##### Data for review

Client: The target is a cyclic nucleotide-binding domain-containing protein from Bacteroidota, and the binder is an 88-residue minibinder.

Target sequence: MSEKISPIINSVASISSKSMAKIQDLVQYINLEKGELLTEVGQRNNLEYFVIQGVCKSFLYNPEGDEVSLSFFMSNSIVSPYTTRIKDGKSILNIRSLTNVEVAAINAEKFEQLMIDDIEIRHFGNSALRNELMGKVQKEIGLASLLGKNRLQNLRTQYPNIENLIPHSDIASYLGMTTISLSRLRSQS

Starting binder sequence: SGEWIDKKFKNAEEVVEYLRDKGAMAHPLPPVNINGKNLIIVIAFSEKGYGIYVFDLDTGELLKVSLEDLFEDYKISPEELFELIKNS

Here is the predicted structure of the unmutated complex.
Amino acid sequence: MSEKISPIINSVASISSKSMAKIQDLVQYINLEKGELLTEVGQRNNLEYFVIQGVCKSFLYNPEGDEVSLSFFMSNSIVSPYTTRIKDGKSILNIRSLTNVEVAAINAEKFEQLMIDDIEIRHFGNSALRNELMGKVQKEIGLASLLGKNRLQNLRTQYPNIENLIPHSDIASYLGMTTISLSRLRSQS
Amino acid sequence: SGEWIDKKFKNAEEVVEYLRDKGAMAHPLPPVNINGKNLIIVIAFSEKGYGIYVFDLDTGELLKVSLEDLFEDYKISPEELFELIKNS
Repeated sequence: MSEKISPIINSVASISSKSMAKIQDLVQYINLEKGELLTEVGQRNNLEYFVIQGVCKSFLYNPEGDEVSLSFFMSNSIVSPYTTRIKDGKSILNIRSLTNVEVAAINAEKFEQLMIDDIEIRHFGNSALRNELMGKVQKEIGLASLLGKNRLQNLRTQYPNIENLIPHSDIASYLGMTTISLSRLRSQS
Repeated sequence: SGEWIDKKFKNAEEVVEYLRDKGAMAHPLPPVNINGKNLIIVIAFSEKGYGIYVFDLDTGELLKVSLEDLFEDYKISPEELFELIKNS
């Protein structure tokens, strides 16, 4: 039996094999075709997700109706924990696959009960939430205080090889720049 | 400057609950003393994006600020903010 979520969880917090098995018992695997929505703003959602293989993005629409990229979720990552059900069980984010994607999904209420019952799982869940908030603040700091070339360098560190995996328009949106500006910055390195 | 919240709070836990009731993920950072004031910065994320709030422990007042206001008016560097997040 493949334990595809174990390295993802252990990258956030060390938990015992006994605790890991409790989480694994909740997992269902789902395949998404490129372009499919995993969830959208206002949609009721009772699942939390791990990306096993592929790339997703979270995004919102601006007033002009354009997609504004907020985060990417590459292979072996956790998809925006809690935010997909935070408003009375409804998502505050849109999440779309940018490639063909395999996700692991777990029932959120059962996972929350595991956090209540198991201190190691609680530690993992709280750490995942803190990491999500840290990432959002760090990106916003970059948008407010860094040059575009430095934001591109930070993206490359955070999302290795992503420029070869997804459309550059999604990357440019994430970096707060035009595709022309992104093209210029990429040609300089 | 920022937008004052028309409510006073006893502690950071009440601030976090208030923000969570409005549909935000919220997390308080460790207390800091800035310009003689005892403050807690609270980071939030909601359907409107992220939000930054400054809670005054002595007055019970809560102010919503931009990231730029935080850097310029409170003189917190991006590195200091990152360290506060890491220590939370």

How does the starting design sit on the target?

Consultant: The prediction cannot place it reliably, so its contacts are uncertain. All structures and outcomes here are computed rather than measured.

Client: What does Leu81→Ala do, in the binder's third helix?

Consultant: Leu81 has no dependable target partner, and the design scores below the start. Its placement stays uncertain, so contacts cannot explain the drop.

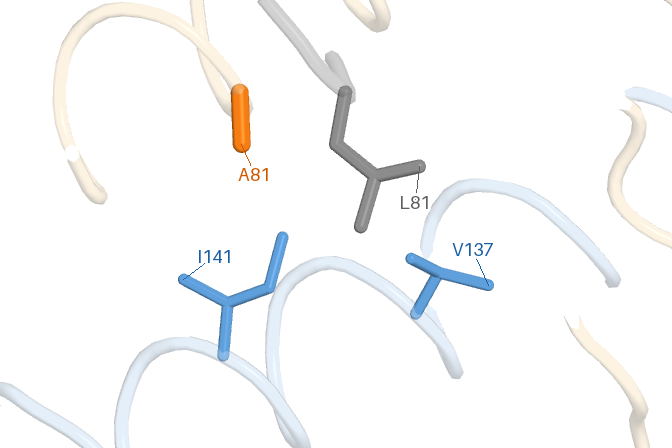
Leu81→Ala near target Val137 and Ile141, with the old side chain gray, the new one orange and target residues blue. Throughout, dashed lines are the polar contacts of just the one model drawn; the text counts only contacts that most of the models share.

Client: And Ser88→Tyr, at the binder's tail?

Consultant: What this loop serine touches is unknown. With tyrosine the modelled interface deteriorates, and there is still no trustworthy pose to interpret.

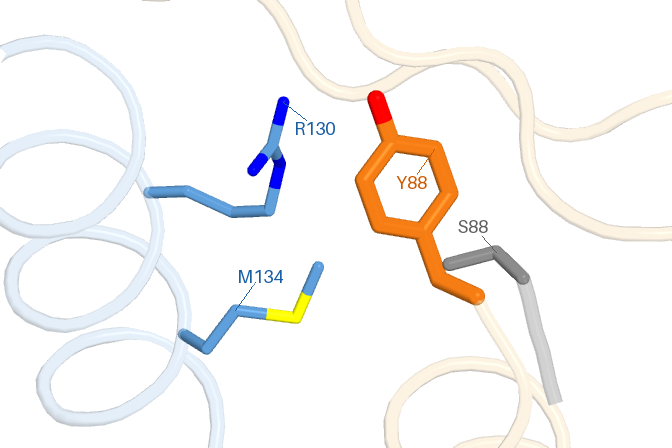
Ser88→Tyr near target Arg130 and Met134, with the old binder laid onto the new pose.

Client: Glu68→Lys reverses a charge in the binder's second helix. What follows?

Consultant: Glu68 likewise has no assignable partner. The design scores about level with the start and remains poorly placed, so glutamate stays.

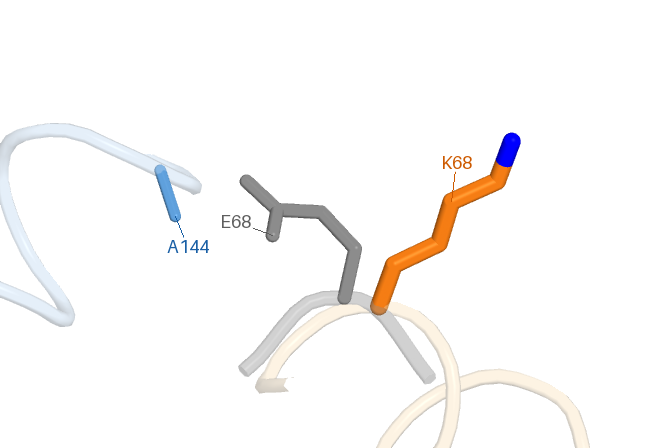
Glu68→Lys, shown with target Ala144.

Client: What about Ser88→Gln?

##########

**Task details**
From the entries, find how many lines contain "acid" and give the number alone.

**Solution for this exercise**
2